*** Provided records ***

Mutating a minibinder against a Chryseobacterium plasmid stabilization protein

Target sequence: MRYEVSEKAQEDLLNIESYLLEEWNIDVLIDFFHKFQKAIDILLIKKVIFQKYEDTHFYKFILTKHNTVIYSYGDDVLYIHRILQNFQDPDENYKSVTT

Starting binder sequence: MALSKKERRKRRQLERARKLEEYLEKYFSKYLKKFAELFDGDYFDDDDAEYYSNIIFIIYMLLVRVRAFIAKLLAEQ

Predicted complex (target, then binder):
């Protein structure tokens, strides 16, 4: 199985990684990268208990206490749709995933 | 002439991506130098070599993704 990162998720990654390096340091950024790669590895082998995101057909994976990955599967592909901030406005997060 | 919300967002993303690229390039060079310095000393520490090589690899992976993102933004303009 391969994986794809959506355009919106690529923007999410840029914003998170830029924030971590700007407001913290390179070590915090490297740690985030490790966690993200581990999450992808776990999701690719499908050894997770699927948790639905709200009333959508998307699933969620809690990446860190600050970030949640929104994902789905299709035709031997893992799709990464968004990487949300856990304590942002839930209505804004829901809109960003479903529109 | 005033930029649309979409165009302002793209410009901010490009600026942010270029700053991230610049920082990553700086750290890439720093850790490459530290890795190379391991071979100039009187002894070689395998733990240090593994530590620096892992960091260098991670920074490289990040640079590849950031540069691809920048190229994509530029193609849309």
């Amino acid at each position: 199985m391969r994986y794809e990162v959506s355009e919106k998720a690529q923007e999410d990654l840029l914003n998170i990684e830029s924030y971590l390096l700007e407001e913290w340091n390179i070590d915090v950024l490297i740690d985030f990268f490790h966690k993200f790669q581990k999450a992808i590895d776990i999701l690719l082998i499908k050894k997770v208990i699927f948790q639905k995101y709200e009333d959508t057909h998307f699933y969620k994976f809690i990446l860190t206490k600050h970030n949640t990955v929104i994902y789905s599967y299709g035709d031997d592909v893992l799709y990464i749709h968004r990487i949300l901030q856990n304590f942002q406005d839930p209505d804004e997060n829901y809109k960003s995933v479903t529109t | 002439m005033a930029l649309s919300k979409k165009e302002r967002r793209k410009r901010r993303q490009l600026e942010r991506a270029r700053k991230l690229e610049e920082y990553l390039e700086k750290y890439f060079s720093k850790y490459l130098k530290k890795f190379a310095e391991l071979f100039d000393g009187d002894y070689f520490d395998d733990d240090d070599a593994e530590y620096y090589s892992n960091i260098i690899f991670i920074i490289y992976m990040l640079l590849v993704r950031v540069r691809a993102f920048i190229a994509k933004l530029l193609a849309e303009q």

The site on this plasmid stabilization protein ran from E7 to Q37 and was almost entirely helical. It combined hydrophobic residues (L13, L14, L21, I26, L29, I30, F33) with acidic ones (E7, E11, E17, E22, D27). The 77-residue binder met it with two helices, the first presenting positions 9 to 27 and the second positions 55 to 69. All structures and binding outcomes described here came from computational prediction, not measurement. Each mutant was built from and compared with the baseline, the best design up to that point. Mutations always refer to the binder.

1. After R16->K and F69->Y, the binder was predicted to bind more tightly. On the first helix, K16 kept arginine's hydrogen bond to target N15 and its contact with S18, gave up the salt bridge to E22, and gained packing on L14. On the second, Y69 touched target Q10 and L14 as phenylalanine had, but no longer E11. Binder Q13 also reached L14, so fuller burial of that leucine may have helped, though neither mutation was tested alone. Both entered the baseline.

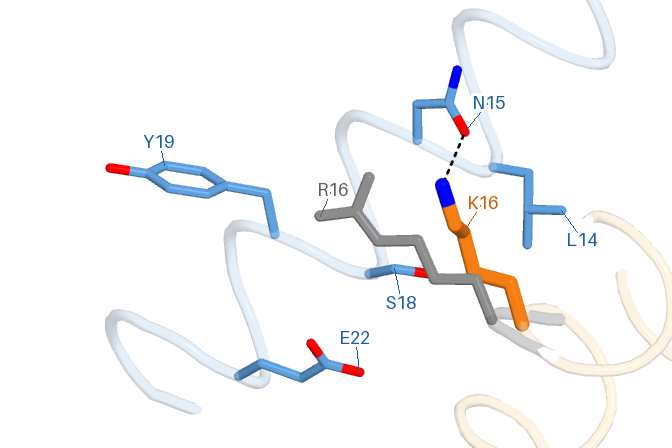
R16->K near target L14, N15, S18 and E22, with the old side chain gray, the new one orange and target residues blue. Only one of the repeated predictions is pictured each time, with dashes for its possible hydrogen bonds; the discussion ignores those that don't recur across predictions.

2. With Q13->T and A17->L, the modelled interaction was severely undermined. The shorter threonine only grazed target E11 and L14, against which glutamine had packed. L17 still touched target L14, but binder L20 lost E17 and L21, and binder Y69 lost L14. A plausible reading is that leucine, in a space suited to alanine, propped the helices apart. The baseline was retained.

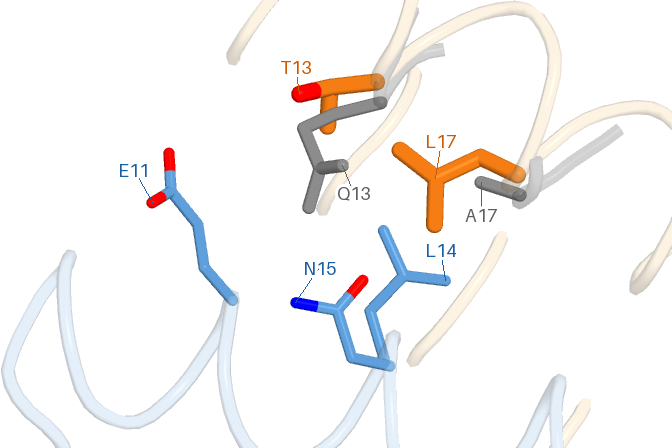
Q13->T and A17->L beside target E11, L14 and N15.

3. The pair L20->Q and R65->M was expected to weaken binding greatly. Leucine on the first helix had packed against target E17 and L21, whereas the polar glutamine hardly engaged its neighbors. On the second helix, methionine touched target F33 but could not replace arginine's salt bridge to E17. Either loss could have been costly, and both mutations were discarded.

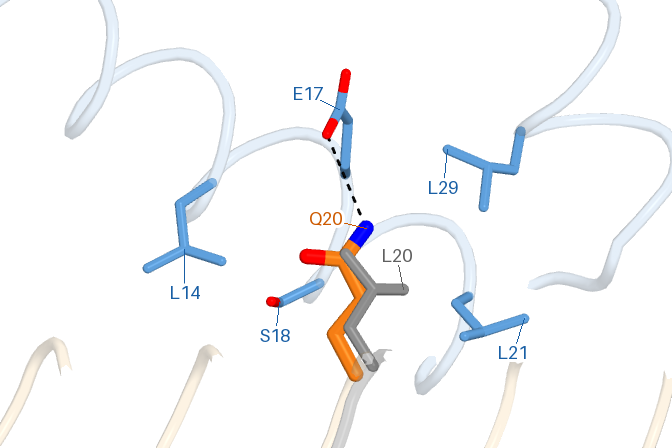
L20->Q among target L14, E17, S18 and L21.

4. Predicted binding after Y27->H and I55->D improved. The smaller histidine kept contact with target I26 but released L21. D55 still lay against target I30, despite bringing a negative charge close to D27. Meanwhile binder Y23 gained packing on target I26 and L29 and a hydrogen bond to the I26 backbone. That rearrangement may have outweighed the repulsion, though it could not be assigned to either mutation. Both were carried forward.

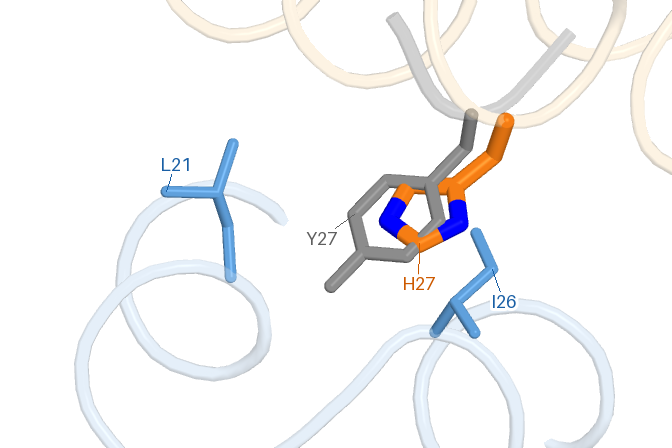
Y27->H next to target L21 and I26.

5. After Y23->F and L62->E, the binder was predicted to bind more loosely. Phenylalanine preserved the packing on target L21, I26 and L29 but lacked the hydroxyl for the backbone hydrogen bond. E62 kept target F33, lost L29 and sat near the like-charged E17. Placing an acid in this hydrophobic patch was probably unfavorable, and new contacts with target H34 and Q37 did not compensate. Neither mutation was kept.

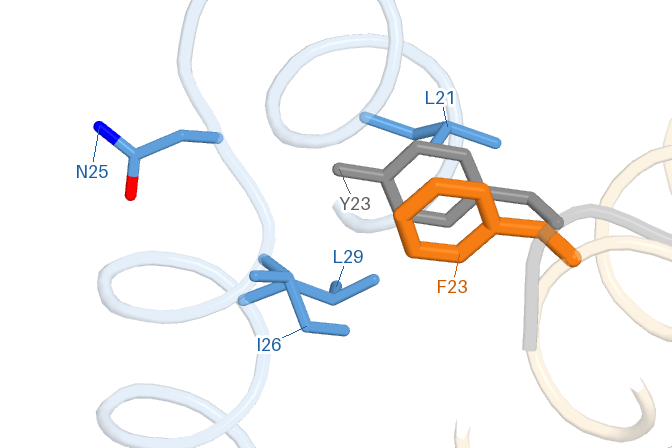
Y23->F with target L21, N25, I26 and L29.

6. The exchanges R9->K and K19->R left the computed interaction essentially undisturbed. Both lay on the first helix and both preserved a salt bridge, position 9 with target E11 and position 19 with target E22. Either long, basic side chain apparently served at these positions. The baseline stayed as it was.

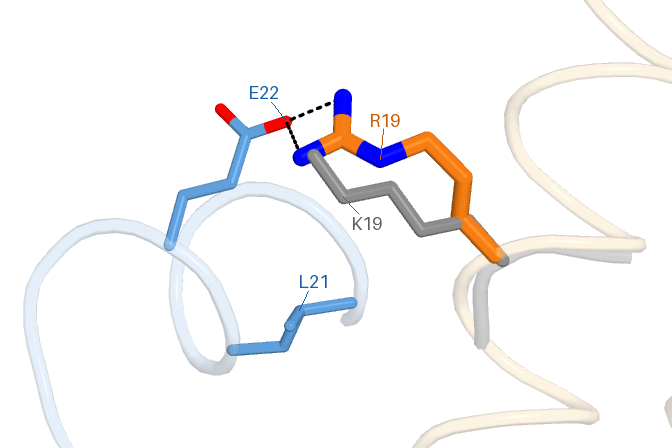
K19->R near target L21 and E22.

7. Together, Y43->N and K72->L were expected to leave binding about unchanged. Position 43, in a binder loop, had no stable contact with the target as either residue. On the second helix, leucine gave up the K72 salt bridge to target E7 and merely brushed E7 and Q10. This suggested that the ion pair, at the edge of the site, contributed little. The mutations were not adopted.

*** End of Provided records ***

__Problem statement__
Could you say how many lines of the entries contain the string "sequence"? Only the number should be given.

__Answer space__
2